Items from a data source
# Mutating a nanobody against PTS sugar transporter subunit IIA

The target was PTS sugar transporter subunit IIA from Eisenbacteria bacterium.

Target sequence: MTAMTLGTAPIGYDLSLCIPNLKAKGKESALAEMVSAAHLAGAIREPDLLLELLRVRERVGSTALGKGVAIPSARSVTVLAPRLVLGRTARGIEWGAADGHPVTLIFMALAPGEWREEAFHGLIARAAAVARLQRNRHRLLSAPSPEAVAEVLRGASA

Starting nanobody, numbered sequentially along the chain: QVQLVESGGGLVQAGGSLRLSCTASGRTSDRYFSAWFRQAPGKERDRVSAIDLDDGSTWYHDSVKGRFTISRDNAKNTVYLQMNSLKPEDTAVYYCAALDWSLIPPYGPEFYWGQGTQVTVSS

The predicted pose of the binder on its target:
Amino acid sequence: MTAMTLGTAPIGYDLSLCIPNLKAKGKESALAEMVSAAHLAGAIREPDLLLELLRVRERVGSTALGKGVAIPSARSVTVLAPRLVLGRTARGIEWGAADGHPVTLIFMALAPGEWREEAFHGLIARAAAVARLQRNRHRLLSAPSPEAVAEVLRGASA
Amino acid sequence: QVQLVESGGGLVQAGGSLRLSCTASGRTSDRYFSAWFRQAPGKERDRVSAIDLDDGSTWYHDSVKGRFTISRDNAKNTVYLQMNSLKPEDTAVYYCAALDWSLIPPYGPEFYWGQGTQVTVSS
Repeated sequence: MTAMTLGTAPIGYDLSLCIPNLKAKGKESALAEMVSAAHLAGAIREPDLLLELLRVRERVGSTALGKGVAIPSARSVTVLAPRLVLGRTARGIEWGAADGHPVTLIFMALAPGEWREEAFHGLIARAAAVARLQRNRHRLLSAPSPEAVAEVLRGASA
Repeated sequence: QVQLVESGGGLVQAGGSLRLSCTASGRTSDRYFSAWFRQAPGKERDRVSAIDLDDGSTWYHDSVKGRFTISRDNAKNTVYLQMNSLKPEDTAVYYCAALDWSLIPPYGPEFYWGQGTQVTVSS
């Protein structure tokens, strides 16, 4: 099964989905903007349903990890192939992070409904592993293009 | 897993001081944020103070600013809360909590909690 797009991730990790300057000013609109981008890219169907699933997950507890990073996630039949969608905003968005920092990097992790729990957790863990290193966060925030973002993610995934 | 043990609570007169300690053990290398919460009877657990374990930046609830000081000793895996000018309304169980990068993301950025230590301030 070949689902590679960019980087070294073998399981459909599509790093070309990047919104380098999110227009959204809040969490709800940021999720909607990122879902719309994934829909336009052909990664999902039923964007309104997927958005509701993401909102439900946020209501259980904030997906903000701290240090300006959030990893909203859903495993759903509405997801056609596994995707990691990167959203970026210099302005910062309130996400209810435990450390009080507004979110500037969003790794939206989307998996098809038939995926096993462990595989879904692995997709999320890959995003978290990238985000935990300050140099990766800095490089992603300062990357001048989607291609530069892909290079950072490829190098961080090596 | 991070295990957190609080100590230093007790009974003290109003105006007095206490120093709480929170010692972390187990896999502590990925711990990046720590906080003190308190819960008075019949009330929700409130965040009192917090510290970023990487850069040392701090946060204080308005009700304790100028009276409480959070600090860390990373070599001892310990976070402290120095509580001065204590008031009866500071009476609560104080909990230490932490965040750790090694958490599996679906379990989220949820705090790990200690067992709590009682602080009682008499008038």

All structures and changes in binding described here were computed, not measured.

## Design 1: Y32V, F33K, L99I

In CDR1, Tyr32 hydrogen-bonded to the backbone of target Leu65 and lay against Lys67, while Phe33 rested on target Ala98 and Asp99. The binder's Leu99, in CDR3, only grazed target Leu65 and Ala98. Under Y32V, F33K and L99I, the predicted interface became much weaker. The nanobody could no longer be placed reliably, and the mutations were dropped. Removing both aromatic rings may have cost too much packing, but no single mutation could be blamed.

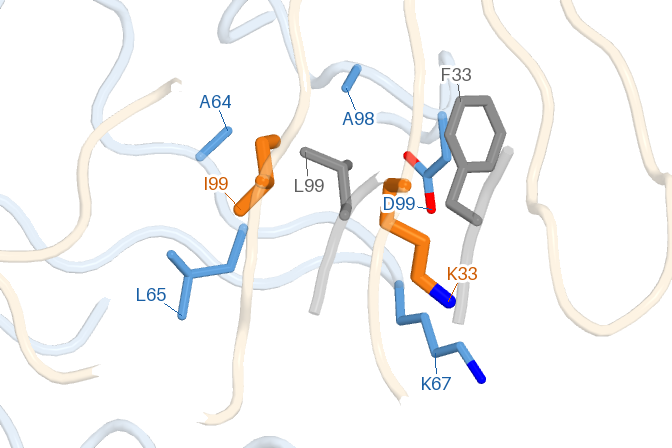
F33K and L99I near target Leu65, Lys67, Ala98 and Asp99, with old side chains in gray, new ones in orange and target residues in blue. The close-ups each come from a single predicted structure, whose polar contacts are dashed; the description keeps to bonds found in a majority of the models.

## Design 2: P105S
--
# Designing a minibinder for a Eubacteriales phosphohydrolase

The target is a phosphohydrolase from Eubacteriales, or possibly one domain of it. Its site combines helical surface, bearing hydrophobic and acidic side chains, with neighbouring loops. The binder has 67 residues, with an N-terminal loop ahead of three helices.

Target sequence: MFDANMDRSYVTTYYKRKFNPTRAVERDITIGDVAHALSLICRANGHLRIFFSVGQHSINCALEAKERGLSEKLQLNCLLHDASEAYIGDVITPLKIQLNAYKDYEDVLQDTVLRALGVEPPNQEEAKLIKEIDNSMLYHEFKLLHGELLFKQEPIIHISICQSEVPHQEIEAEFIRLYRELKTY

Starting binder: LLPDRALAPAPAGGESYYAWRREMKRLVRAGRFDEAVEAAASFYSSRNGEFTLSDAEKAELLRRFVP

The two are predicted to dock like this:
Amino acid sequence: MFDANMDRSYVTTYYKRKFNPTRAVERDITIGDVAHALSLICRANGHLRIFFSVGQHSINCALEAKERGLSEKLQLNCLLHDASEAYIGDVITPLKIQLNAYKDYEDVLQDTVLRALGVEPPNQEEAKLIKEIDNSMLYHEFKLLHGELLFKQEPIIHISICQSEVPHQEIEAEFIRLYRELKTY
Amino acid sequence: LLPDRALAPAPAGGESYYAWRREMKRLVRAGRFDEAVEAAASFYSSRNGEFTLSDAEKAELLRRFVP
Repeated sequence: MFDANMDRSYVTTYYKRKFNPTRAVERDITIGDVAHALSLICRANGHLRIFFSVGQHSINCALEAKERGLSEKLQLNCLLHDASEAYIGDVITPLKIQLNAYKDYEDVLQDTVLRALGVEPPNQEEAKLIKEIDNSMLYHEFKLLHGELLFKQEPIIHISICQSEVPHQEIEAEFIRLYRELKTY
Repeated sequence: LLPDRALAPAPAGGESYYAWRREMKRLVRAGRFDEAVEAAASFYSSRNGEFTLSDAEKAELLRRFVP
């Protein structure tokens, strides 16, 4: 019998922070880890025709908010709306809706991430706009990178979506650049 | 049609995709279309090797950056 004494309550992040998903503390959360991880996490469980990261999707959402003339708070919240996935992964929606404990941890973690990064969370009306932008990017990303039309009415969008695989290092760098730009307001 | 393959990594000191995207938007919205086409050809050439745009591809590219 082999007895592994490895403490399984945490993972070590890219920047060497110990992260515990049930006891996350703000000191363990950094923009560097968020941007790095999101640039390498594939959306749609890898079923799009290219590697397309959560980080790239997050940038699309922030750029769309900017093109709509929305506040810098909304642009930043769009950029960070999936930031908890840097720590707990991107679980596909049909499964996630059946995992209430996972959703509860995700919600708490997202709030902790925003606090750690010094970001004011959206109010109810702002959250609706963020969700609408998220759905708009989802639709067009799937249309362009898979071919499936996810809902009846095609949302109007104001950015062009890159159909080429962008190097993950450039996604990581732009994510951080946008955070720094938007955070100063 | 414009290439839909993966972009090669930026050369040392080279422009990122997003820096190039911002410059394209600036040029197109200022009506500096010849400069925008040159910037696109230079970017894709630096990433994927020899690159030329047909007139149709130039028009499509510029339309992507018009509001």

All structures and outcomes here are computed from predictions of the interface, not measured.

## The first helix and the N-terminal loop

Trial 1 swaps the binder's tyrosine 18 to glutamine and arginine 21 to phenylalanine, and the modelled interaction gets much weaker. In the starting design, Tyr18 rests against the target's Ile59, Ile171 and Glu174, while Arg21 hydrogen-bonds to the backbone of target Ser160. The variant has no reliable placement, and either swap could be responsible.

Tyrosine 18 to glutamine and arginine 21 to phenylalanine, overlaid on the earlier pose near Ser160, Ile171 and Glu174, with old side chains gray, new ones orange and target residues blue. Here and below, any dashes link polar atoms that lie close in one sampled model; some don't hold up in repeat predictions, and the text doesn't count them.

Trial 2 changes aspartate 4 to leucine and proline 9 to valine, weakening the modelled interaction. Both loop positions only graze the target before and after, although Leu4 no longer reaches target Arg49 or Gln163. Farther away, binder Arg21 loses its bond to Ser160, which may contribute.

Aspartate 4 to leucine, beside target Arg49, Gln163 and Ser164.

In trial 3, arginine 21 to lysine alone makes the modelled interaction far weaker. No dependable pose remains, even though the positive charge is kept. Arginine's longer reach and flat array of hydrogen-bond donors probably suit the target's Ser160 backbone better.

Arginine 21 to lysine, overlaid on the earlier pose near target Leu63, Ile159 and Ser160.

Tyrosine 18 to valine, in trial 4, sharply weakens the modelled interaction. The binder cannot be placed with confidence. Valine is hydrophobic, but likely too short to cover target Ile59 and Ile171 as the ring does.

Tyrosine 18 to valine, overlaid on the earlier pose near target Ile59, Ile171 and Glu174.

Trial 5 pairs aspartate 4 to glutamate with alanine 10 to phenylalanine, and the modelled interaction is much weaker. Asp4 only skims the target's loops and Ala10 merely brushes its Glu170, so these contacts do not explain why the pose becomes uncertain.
==
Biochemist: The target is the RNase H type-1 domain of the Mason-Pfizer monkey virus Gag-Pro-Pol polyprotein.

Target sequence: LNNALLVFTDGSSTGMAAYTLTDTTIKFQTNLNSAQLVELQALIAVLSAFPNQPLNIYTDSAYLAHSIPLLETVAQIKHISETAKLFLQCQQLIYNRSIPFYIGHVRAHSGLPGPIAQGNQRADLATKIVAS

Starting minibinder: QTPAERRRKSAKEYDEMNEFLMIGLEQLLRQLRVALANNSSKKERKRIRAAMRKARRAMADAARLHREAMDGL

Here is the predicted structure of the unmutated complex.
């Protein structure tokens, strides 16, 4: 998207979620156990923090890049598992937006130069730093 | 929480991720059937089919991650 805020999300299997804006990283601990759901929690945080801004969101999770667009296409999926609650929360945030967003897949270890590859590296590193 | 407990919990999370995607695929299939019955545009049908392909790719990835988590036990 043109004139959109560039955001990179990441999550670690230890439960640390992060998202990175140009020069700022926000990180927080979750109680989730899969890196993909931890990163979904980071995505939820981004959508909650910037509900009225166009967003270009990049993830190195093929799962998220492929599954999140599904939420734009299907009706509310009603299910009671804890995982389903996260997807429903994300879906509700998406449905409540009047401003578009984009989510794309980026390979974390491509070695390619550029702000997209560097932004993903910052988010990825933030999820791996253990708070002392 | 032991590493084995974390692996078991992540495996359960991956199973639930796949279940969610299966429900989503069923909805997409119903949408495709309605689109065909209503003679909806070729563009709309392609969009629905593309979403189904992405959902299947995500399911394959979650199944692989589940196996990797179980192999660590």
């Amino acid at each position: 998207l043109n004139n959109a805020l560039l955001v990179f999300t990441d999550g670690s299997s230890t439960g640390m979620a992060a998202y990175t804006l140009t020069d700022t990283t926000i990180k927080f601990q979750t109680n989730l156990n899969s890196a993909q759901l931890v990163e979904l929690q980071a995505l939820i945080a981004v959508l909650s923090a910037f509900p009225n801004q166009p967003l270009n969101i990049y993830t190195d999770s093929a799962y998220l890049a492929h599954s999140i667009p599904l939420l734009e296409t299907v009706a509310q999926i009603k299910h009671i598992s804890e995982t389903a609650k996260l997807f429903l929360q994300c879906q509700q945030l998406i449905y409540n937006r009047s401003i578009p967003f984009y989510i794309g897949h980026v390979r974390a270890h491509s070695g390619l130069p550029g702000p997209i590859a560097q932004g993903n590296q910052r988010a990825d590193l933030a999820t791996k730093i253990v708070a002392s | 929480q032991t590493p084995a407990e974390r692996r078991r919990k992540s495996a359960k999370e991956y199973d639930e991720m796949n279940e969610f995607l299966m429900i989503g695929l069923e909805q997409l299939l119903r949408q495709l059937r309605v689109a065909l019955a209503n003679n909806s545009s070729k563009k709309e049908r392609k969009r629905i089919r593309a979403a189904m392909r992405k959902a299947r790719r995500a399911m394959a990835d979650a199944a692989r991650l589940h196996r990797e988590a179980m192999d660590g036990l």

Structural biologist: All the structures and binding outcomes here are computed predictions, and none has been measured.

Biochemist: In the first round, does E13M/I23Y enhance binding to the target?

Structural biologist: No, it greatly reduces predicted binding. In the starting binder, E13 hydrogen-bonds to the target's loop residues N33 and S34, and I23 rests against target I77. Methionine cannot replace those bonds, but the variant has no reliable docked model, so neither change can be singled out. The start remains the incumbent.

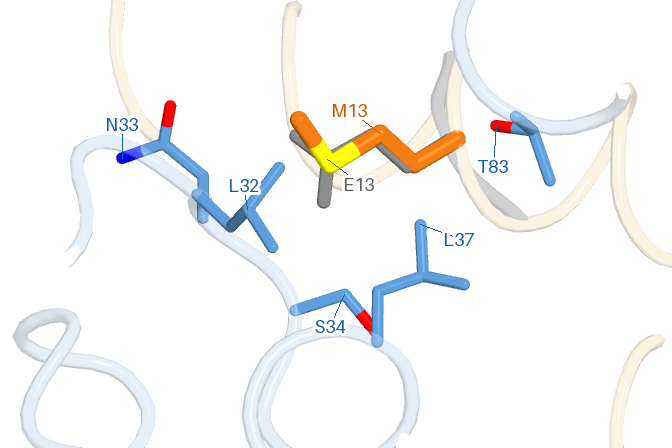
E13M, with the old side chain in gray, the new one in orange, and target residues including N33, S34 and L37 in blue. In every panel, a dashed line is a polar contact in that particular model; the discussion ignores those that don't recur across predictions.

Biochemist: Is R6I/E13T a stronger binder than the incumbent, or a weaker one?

**Task goal**: Above are the records; from them, give again exactly the lines from the one containing "All structures and outcomes" to the one containing "Trial 2 changes", both lines included, and nothing more.

**Finished exercise**:
All structures and outcomes here are computed from predictions of the interface, not measured.

## The first helix and the N-terminal loop

Trial 1 swaps the binder's tyrosine 18 to glutamine and arginine 21 to phenylalanine, and the modelled interaction gets much weaker. In the starting design, Tyr18 rests against the target's Ile59, Ile171 and Glu174, while Arg21 hydrogen-bonds to the backbone of target Ser160. The variant has no reliable placement, and either swap could be responsible.

Tyrosine 18 to glutamine and arginine 21 to phenylalanine, overlaid on the earlier pose near Ser160, Ile171 and Glu174, with old side chains gray, new ones orange and target residues blue. Here and below, any dashes link polar atoms that lie close in one sampled model; some don't hold up in repeat predictions, and the text doesn't count them.

Trial 2 changes aspartate 4 to leucine and proline 9 to valine, weakening the modelled interaction. Both loop positions only graze the target before and after, although Leu4 no longer reaches target Arg49 or Gln163. Farther away, binder Arg21 loses its bond to Ser160, which may contribute.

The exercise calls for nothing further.